======== Listed entries

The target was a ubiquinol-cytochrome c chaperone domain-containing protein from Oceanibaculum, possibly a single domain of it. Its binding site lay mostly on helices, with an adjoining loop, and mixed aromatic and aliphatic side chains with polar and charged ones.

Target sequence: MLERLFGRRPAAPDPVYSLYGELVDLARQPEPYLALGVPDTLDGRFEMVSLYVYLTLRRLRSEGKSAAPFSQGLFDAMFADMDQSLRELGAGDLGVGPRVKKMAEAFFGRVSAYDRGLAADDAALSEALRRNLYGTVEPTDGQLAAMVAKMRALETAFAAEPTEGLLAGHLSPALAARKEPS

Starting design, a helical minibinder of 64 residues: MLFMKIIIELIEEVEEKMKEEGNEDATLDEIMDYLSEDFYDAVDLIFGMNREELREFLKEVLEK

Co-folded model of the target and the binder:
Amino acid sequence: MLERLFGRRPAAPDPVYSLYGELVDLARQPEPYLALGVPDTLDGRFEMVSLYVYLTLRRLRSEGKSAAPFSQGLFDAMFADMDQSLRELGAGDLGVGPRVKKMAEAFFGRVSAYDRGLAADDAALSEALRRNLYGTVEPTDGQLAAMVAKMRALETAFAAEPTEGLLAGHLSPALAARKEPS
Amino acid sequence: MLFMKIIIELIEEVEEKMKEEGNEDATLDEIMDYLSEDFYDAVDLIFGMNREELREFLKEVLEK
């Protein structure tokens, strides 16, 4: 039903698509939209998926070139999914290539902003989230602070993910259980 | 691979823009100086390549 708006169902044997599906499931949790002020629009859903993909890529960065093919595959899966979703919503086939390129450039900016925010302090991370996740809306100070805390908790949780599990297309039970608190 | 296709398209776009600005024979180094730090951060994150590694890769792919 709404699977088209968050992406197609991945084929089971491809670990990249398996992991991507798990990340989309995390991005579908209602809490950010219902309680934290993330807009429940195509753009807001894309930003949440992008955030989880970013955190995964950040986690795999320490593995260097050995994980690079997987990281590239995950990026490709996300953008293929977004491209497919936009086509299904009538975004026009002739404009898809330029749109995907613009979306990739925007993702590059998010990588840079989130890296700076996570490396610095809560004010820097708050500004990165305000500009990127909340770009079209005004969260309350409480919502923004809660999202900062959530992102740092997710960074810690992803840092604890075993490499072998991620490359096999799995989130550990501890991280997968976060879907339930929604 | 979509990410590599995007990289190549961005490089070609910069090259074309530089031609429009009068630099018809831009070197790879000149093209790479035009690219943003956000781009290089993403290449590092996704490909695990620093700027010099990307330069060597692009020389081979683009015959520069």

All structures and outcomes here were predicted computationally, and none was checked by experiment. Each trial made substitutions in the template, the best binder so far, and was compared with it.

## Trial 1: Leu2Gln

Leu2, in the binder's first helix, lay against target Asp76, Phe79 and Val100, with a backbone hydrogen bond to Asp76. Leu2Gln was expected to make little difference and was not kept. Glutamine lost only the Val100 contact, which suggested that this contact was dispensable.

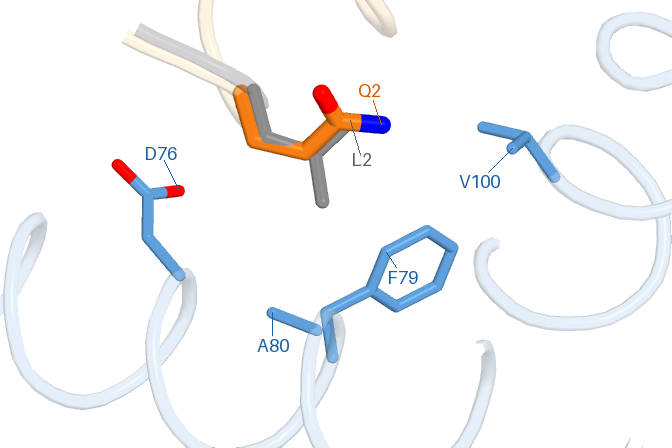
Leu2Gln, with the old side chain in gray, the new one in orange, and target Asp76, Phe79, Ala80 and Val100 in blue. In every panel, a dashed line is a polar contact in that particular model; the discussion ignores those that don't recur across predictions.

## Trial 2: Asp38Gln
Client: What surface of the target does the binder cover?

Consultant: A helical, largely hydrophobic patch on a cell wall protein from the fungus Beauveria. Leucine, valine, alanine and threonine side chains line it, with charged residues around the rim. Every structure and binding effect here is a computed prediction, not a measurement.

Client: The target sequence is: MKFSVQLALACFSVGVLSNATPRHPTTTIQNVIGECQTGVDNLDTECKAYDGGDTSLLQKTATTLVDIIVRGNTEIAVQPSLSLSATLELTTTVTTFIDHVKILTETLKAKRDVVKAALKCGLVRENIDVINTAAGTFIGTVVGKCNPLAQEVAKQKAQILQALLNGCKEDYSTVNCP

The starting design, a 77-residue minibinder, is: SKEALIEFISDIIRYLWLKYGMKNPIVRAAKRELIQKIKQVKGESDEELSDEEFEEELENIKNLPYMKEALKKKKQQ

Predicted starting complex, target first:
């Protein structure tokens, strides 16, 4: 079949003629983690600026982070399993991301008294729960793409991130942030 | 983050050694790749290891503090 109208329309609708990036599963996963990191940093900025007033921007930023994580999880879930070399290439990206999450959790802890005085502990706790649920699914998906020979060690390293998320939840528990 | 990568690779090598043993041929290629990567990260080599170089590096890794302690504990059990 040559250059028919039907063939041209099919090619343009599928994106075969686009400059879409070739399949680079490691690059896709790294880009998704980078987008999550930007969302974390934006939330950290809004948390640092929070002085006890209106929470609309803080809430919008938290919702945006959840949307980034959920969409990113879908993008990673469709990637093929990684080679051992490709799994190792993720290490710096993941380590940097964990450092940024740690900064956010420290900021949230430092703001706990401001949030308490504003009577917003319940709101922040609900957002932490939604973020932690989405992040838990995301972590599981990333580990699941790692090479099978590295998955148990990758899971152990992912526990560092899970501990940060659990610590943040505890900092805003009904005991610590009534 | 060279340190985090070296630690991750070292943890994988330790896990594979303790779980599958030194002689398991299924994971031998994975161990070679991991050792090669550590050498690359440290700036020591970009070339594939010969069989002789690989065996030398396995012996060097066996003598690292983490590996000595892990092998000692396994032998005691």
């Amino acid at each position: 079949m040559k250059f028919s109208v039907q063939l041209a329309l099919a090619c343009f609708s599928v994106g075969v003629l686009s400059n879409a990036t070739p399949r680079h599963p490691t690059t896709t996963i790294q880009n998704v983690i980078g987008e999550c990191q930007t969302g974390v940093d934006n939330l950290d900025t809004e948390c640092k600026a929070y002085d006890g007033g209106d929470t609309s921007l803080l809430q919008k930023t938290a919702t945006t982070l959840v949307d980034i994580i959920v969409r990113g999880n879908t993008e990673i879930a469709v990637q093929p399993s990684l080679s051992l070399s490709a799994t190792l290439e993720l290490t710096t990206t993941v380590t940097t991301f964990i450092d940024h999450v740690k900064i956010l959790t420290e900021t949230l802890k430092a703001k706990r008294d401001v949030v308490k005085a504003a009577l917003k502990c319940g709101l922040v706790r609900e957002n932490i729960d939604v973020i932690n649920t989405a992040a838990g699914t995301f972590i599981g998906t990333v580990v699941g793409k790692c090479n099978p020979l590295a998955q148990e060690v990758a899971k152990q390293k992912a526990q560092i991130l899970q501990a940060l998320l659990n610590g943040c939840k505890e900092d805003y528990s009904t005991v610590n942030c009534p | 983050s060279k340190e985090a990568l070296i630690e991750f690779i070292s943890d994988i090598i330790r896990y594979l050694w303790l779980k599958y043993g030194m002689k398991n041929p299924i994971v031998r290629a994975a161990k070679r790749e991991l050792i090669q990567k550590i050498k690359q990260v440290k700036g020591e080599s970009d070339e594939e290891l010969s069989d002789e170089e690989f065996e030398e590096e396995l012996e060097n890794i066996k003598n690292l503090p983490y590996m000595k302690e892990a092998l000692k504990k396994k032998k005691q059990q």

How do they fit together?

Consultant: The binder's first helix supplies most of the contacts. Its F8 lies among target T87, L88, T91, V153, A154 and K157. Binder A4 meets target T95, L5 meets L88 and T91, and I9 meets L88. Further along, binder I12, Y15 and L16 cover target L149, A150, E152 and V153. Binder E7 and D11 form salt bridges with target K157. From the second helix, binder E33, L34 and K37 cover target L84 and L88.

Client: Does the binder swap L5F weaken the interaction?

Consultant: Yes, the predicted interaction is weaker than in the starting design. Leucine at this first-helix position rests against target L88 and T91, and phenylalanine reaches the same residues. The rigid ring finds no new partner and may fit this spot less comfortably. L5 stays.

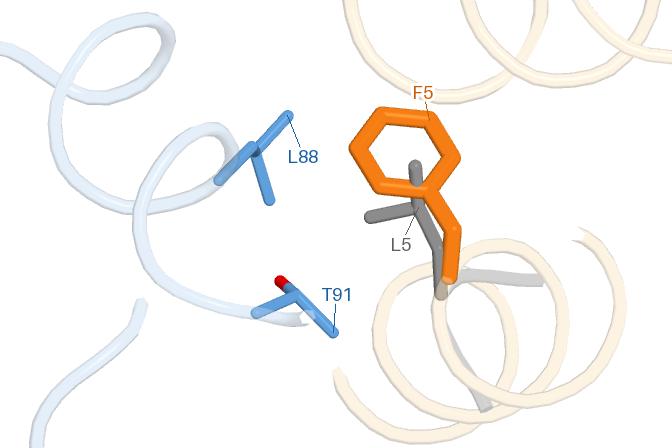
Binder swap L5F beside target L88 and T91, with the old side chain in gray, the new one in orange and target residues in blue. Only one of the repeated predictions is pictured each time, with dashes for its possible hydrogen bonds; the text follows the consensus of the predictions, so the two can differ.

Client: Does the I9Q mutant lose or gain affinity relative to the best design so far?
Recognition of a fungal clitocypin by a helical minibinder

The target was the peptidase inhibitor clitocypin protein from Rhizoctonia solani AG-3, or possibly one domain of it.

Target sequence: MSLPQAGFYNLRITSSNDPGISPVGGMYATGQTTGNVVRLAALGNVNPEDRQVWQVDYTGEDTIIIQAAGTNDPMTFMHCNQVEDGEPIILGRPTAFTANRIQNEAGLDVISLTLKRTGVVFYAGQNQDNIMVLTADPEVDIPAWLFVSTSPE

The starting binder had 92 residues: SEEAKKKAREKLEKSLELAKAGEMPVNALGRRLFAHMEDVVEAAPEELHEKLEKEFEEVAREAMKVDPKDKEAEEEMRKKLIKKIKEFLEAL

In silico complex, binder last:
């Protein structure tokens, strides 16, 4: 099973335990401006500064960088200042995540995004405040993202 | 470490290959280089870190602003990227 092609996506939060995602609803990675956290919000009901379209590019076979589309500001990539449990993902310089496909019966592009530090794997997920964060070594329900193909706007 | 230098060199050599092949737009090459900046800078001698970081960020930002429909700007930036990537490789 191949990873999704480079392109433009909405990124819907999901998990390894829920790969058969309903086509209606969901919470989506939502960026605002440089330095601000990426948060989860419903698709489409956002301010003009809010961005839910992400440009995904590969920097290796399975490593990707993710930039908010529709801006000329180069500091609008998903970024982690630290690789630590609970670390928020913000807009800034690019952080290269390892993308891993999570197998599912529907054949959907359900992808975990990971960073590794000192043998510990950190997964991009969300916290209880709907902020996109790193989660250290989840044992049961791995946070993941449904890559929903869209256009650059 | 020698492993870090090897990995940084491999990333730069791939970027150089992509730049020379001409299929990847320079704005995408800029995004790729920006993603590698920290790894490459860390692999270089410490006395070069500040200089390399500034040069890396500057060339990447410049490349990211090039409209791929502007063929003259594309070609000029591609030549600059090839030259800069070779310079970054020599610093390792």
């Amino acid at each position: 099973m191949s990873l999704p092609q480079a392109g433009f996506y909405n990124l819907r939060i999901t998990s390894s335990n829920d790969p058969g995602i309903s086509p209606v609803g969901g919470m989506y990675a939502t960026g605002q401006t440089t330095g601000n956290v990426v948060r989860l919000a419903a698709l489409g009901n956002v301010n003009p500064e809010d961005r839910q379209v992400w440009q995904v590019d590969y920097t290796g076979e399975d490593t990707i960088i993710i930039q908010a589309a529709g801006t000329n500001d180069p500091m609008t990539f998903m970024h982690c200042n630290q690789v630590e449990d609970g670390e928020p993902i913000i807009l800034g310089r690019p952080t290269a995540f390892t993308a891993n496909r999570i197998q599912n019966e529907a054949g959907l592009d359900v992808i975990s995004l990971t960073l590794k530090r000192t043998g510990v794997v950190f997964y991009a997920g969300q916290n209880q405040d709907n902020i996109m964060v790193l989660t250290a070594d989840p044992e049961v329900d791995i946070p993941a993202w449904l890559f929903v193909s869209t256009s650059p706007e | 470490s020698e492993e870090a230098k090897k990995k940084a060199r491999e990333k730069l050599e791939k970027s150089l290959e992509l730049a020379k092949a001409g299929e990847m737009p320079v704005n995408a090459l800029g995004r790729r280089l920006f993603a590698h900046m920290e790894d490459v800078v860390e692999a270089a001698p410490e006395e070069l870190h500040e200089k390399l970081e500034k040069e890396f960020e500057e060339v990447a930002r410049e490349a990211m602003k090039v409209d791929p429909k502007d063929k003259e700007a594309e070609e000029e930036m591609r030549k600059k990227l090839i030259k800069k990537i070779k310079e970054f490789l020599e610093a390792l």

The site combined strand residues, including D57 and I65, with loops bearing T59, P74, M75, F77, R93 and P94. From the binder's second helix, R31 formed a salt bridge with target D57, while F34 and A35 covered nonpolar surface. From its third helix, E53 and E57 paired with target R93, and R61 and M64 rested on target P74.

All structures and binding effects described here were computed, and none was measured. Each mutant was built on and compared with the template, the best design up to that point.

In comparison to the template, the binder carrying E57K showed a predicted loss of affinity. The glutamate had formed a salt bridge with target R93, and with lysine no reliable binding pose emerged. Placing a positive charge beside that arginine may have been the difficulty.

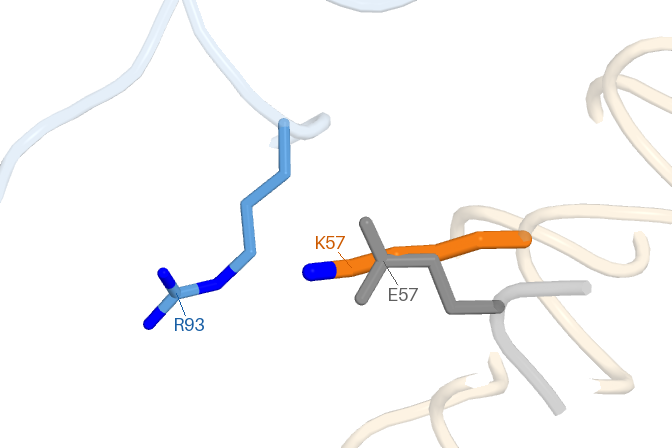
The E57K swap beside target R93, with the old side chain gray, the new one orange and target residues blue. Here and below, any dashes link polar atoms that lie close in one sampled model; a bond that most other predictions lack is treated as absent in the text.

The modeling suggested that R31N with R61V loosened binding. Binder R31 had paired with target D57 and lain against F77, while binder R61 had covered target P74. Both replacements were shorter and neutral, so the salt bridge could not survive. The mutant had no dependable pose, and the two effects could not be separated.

================

* What needs to be done
When you reach the line holding "Consultant: A helical, largely" in the records above, begin reproducing exactly, stop after the line holding "Predicted starting complex, target", and output nothing else.

* Solution for this problem
Consultant: A helical, largely hydrophobic patch on a cell wall protein from the fungus Beauveria. Leucine, valine, alanine and threonine side chains line it, with charged residues around the rim. Every structure and binding effect here is a computed prediction, not a measurement.

Client: The target sequence is: MKFSVQLALACFSVGVLSNATPRHPTTTIQNVIGECQTGVDNLDTECKAYDGGDTSLLQKTATTLVDIIVRGNTEIAVQPSLSLSATLELTTTVTTFIDHVKILTETLKAKRDVVKAALKCGLVRENIDVINTAAGTFIGTVVGKCNPLAQEVAKQKAQILQALLNGCKEDYSTVNCP

The starting design, a 77-residue minibinder, is: SKEALIEFISDIIRYLWLKYGMKNPIVRAAKRELIQKIKQVKGESDEELSDEEFEEELENIKNLPYMKEALKKKKQQ

Predicted starting complex, target first:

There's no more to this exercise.